Even some of those who applauded the opinion, however, said the path ahead for it is not clear or easy. Associate Professor Doug NeJaime at Loyola Law School, Los Angeles said while Judge Walker’s ruling he found “a great opinion,” he was skeptical of the strategy to take a marriage case through the federal courts. Despite Judge Walker’s efforts to set a factual foundation and the traditions of deference, he said, the Supreme Court is not completely constrained by lower court findings of fact. …
Professor NeJaime suggested the case might turn on the Court’s traditional swing vote, Anthony M. Kennedy, who has shaped decisions that strike down laws that discriminate against gays and lesbians. The rational basis test used by Judge Walker is in line with the standard used by Justice Kennedy in such cases as Lawrence v. Texas, which struck down a state sodomy law. By structuring an opinion that allows the Court to use the lower level of scrutiny, Judge Walker “is speaking to Justice Kennedy,” he said.
This means, of course, that this decision will almost certainly come down to a debate on the high court between Catholics who go to church and those who do not.
Two related issues leap to mind. The first, raised the other day in the Boston Globe, is the old question of who gets to decide who is a Catholic and who is not. Journalists tend to lean toward the American-individualism-rules model.

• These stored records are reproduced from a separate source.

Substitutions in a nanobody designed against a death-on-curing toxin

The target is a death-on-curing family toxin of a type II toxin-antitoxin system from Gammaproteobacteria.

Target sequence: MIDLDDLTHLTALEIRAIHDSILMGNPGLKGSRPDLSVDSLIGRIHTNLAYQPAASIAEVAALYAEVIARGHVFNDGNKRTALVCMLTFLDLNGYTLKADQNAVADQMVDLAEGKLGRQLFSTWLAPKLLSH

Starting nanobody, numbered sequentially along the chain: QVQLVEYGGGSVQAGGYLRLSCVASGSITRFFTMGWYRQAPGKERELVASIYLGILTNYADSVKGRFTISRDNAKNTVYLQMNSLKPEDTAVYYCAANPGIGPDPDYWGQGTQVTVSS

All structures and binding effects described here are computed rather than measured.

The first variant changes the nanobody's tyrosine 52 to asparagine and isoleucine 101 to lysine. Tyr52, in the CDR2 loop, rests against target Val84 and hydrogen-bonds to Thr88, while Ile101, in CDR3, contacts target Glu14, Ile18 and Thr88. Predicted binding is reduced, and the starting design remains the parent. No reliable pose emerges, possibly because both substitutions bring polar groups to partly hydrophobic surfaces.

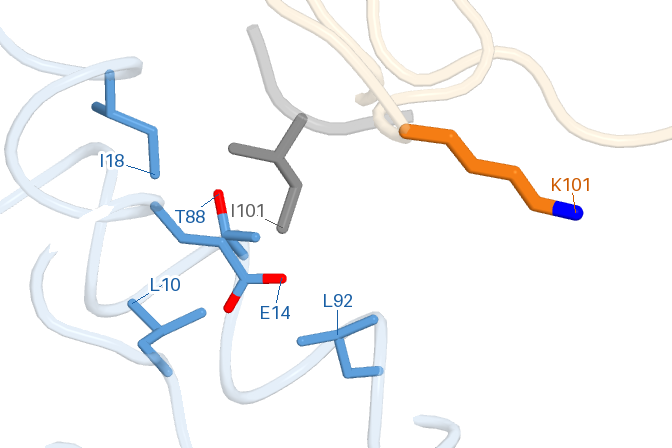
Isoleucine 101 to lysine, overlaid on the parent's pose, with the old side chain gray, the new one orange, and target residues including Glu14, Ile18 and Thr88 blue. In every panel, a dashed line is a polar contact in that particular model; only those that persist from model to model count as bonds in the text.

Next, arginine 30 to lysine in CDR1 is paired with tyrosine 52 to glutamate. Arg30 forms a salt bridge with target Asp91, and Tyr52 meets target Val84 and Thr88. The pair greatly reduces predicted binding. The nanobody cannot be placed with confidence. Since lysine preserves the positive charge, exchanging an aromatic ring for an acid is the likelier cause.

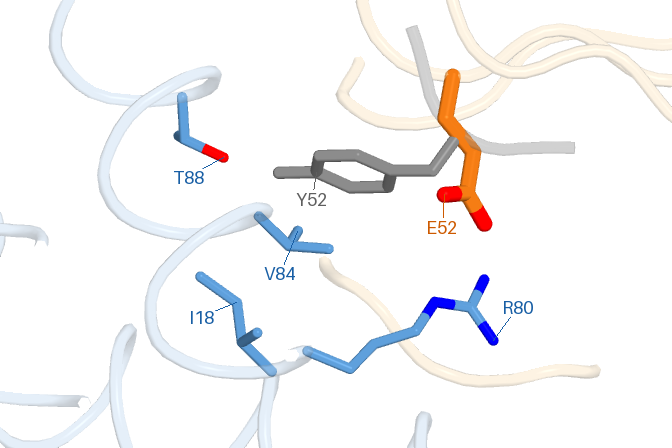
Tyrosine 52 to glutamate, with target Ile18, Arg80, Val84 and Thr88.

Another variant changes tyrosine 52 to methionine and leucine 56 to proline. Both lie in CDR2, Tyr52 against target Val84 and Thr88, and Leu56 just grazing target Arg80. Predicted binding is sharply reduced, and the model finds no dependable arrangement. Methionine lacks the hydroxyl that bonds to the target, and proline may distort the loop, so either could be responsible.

At the same time, it is interesting to look at the Catholics on the court through the lens of that “four kinds of Catholic voters” typology that I was given several years ago by a veteran priest here inside the Beltway. Here’s that grid, once again:
* Ex-Catholics. Solid for the Democrats. Cultural conservatives have no chance.

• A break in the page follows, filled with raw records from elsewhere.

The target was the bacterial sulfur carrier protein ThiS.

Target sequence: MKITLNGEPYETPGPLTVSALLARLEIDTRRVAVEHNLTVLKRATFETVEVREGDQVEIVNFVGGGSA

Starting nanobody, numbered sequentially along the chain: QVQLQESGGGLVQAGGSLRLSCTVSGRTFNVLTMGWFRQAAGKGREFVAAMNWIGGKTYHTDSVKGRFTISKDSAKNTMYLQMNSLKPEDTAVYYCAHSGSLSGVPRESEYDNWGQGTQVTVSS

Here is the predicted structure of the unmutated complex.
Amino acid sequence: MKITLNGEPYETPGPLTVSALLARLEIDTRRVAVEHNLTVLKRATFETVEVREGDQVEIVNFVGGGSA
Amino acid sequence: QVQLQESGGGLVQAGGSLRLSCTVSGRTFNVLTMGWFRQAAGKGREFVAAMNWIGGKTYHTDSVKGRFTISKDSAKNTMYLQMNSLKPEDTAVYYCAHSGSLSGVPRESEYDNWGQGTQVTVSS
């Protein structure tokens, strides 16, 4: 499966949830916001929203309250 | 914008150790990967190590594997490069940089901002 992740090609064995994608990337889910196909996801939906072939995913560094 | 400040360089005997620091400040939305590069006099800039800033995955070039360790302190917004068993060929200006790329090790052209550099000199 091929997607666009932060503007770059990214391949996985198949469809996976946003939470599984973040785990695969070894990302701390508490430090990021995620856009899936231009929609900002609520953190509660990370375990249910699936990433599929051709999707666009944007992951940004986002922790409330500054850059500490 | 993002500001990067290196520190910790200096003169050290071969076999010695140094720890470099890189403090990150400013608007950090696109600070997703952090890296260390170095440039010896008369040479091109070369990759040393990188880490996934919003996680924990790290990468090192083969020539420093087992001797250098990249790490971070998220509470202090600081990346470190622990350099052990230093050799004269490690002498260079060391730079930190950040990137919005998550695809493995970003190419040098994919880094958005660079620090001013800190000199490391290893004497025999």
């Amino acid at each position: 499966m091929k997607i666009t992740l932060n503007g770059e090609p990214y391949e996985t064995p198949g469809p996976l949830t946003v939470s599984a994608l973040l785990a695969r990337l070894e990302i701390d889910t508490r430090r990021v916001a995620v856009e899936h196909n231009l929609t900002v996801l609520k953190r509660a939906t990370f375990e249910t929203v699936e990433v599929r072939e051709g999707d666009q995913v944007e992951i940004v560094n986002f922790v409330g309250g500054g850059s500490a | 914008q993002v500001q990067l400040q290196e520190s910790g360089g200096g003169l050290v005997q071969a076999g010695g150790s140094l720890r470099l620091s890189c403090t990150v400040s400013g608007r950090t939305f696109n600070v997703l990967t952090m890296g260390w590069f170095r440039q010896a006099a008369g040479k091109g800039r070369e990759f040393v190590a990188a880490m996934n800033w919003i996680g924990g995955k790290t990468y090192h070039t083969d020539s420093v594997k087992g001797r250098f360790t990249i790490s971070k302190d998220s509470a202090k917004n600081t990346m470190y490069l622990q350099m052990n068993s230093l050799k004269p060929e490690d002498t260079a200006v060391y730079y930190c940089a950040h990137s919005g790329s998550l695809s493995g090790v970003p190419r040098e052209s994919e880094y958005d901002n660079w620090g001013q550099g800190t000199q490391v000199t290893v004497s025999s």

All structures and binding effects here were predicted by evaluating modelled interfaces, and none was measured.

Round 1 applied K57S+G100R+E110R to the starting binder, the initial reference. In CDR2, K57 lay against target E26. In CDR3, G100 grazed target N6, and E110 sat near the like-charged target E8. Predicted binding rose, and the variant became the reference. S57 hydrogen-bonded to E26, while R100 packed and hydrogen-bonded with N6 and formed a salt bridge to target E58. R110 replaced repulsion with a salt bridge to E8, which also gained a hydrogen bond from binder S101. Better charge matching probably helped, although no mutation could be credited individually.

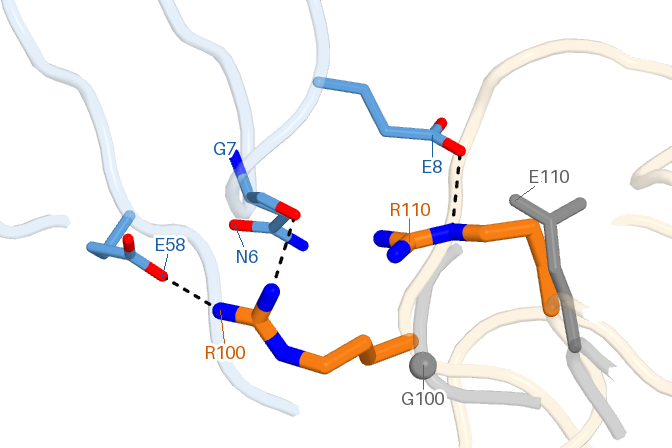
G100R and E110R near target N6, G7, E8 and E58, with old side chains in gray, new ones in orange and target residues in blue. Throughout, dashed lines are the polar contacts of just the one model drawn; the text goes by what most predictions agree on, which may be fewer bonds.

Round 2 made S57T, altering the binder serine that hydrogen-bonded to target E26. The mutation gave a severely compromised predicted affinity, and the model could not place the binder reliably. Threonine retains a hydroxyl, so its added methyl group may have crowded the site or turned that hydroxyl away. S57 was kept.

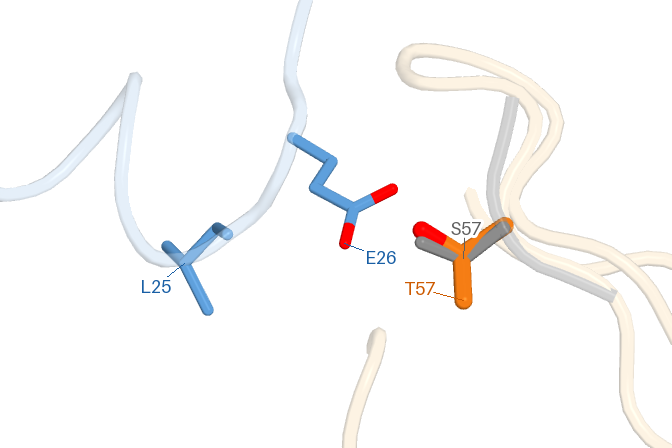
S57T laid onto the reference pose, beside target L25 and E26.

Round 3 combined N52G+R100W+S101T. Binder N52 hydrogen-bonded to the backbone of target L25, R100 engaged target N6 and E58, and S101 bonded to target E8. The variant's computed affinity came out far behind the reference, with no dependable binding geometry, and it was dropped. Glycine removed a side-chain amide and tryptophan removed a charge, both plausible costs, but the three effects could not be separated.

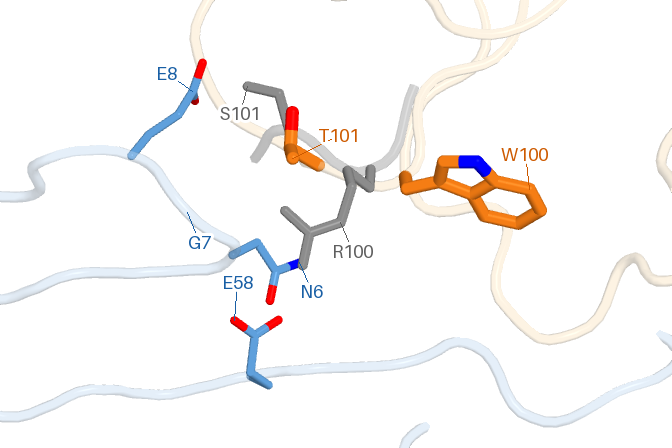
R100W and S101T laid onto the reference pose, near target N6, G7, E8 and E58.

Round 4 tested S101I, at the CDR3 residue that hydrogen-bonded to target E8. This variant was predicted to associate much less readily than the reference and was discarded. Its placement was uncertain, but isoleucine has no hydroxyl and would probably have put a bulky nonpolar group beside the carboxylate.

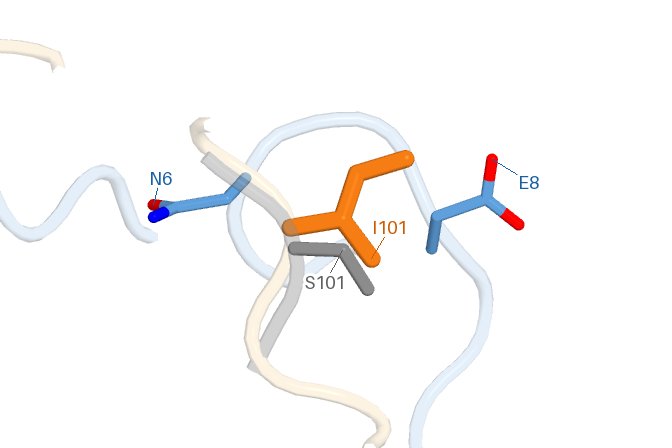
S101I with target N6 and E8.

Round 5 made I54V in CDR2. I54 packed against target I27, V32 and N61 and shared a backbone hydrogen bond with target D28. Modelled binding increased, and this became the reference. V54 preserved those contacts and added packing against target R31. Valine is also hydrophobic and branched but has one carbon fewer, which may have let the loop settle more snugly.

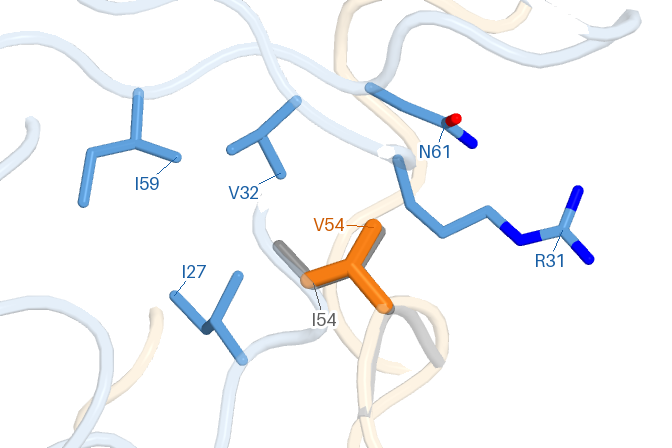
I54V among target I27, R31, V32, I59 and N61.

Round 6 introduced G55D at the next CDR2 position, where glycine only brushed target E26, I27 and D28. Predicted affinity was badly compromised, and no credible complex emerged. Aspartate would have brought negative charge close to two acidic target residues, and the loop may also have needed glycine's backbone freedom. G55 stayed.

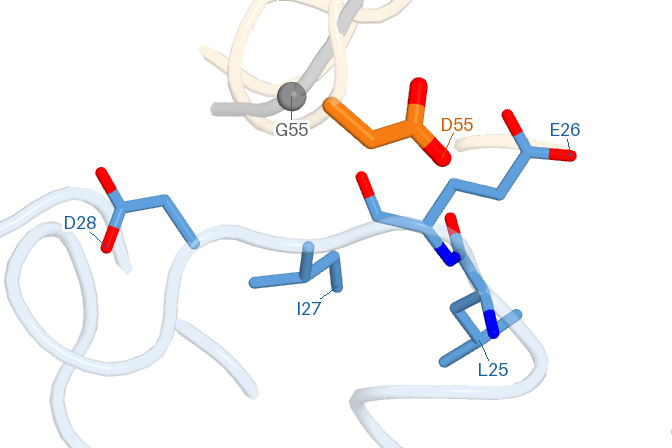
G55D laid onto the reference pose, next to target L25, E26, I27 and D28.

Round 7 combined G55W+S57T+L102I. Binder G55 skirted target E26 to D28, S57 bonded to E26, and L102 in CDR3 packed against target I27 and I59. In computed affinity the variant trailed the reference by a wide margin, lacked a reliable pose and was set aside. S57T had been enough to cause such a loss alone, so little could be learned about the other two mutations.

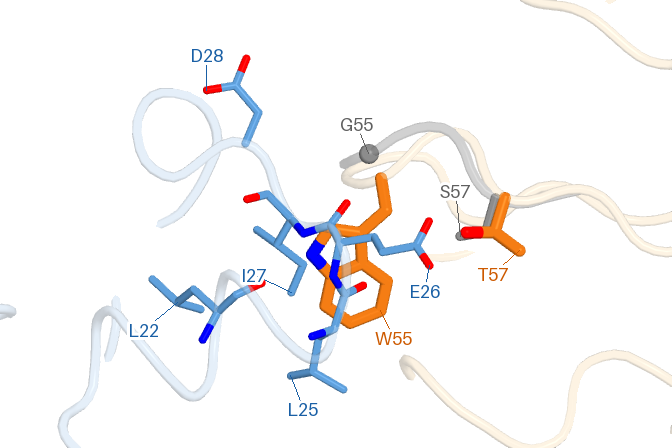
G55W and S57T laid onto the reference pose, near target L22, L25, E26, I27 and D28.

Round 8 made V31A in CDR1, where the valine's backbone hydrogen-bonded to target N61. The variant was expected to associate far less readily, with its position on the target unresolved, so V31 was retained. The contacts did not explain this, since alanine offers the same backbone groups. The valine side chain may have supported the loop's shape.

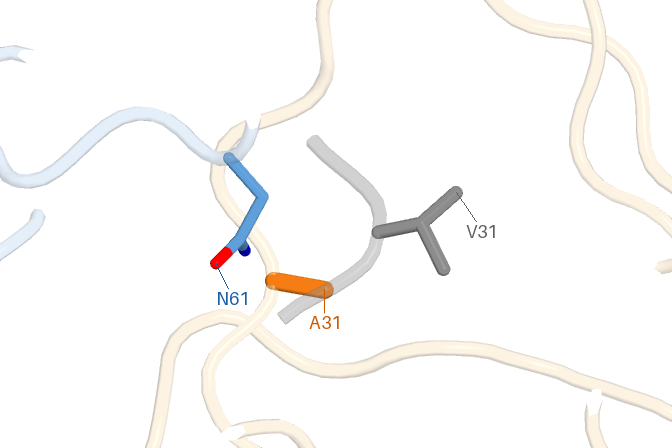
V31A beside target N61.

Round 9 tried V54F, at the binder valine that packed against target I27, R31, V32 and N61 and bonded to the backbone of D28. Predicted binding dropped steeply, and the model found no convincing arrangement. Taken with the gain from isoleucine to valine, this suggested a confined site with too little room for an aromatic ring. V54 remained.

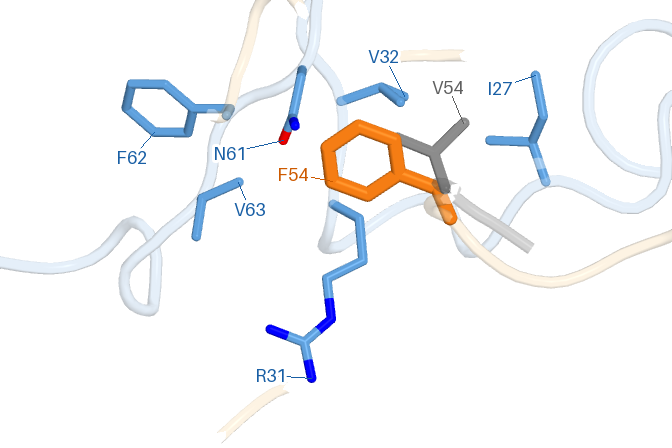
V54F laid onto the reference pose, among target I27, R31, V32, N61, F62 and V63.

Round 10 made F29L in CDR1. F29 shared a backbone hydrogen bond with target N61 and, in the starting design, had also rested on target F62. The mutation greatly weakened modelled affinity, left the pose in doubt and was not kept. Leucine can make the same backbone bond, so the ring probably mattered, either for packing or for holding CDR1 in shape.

* Cultural Catholics who may go to church a few times a year. … This group leans to Democrats.
* Sunday-morning American Catholics. This voter is a regular in the pew and may even play some leadership role in the parish. These are the Catholic voters who are really up for grabs — the true swing voters.
* The “sweats the details” Catholic, the kind who regularly goes confession, is active in the full sacramental life of the parish and almost always backs the Vatican, when it comes to matters of faith and practice. This is a very small slice of the American Catholic pie.
So who is who on the court?
The broader question for the day is quite simple: How do journalists describe Catholics who are not active in all of the sacraments of the Catholic faith? In other words, what is the difference between a “Catholic” justice, a “culturally Catholic” justice, a “lapsed Catholic” justice and an “ex-Catholic” justice (the latter a term that one will hardly ever see in mainstream print).
A related topic came up the other day in a fascinating online discussion at the website of WBUR, the NPR operation in Boston.
Here is the context of the discussion, as framed by Andrew Phelps:
What do you call a Catholic who stops going to church for a few years? What about someone who disposes of the faith altogether?
The Catholic church calls them “lapsed Catholics,” a term that Radio Boston host Meghna Chakrabarti used … when talking with representatives of the Boston Archdiocese. The church’s new ad campaign, “Catholics Come Home,” is designed to lure strays back to flock.
On wbur.org, Lynn Annen commented:
I find the term insulting. The Catholic Church might want to refer to me as a “lapsed Catholic”, but I am very happy to call myself an Episcopalian!
Read it all. This is actually a very important issue in coverage of public battles over issues of faith and culture. In my experience, your typical mainstream newsroom contains a flock of former or lapsed or ex-Catholics and this reality tends to play a major role in news coverage of Catholic/social issues.
As you will see in the WBUR discussion, this debate affects millions of Americans — including several members of the U.S. Supreme Court. The real question: What do you call people (including justices) who are no longer practicing the Catholic faith, yet insist they are still Catholic?
The standard answer is that you let the person define themselves. Is that enough in this case, when there are actual facts at stake about membership, facts that are historically determined by the church itself?